A policeman today claimed that a "culturally-biased" aptitude test - including a question about the cult TV cartoon series The Simpsons - was blighting black officers' hopes of promotion.
Superintendent Ali Dizaei told the first annual conference of the National Black Police Association that the tests, held for entry to ranks above superintendent, also discriminated against black candidates by including slogans from 1970s adverts promoting milk.
Mr Dizaei, who works for the Metropolitan Police in Kensington, Chelsea and Notting Hill, told NBPA colleagues at Birmingham's International Convention Centre that the tests were "destabilising" for ethnic officers.

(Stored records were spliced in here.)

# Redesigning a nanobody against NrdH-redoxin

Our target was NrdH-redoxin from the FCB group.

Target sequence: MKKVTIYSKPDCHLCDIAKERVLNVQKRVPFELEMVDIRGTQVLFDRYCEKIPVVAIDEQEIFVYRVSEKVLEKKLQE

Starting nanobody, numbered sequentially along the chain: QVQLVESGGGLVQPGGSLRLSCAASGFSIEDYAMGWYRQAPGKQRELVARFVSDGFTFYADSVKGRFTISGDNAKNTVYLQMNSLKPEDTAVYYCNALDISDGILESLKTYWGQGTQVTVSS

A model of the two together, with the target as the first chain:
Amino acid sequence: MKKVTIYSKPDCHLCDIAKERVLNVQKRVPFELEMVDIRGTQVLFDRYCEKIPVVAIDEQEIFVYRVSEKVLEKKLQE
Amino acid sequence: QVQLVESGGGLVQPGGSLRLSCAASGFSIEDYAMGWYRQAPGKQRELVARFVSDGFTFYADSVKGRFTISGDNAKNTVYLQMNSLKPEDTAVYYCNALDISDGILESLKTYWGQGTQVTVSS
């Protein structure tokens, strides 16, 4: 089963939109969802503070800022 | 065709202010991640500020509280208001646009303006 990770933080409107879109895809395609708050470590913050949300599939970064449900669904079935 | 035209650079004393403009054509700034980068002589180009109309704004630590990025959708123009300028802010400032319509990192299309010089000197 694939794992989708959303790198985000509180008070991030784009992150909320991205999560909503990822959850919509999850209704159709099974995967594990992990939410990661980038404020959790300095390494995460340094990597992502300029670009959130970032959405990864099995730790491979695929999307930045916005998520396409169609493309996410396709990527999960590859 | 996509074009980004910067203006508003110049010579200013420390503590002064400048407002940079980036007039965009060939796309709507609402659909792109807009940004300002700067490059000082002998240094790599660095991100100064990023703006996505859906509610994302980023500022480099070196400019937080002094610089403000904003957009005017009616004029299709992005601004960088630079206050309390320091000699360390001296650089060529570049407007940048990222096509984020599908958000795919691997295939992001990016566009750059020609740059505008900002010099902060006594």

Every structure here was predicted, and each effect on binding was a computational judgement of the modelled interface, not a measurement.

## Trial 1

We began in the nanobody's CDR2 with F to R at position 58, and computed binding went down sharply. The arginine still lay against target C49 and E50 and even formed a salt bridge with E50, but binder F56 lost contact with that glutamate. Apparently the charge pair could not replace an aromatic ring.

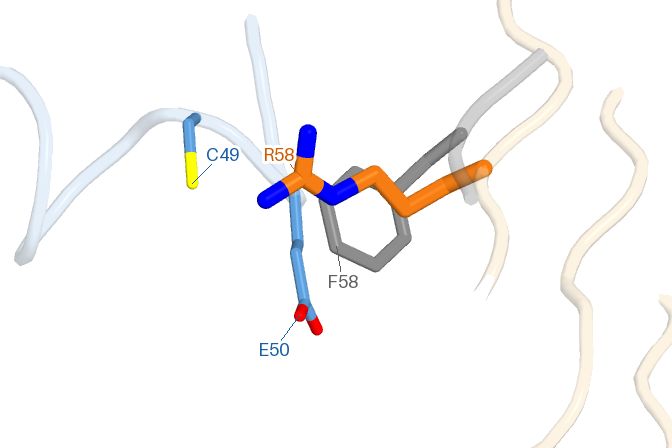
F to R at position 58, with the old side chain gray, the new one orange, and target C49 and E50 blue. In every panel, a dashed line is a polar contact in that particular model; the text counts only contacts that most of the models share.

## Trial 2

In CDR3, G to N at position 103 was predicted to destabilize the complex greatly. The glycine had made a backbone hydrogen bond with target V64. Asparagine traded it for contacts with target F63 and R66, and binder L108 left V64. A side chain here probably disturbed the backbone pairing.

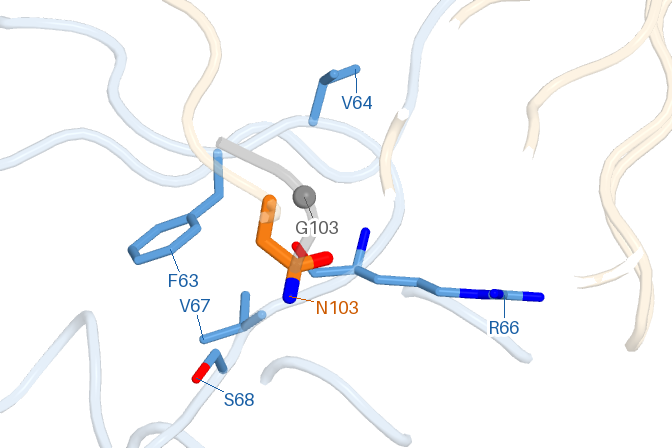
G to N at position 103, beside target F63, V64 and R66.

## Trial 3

Iranian-born Mr Dizaei, who has a PhD in Law, confessed that he had no idea as to the identity of Bart Simpson's mother while taking the General Information section of the Chief Officer Extended Interview and Assessment Course in Eastbourne last week.
He agreed the cartoon would be of interest mainly to white viewers.
And he said the milk adverts pre-dated his arrival in the UK.
The 37-year-old, who is vice-chair of the NBPA, added that similar barriers in the Accelerated Promotion Scheme for Graduates - known as "fast-tracking" - resulted in "ethnic cleansing" of senior police ranks.
"There has not been a single black officer on the fast track system for the last four years. Out of 102 applications by black officers only two reached interview and none were successful," Mr Dizaei told delegates.
The officer, who joined Thames Valley Police in 1986, said he was waiting to hear if he would pass exams enabling him to apply for a post above the rank of superintendent, joining a commander and a deputy assistant commissioner already serving with the Metropolitan force as the only black officers to do so.
Ambitious black officers are likely to hit a "chicken mesh" at which they are denied promotion, leaving them no choice but to ask the Police Federation for help, Mr Dizaei said.
He added: "They (ethnic minority officers) need a piece of the success cake and not the crumbs."
Addressing the issue of exams for senior officers, Mr Dizaei warned: "There were some really ridiculous questions like 'What is the name of Bart Simpson's mother?'
"The counter argument is that the test doesn't really count that much, but it does destabilise you for the other tests. This culturally-biased test should be given a decent but final burial."
The officer also claimed that a general interview forming part of the selection process for senior ranks, often conducted by retired British diplomats, further discriminated against ethnic minority candidates.
More than 2,000 black police officers and their civilian colleagues attended today's event, including leading figures in the criminal justice system and community representatives such as Neville Lawrence, father of the murdered black teenager Stephen Lawrence.
Delegates were told that Black Police Associations now exist in 22 of 43 police forces across the country.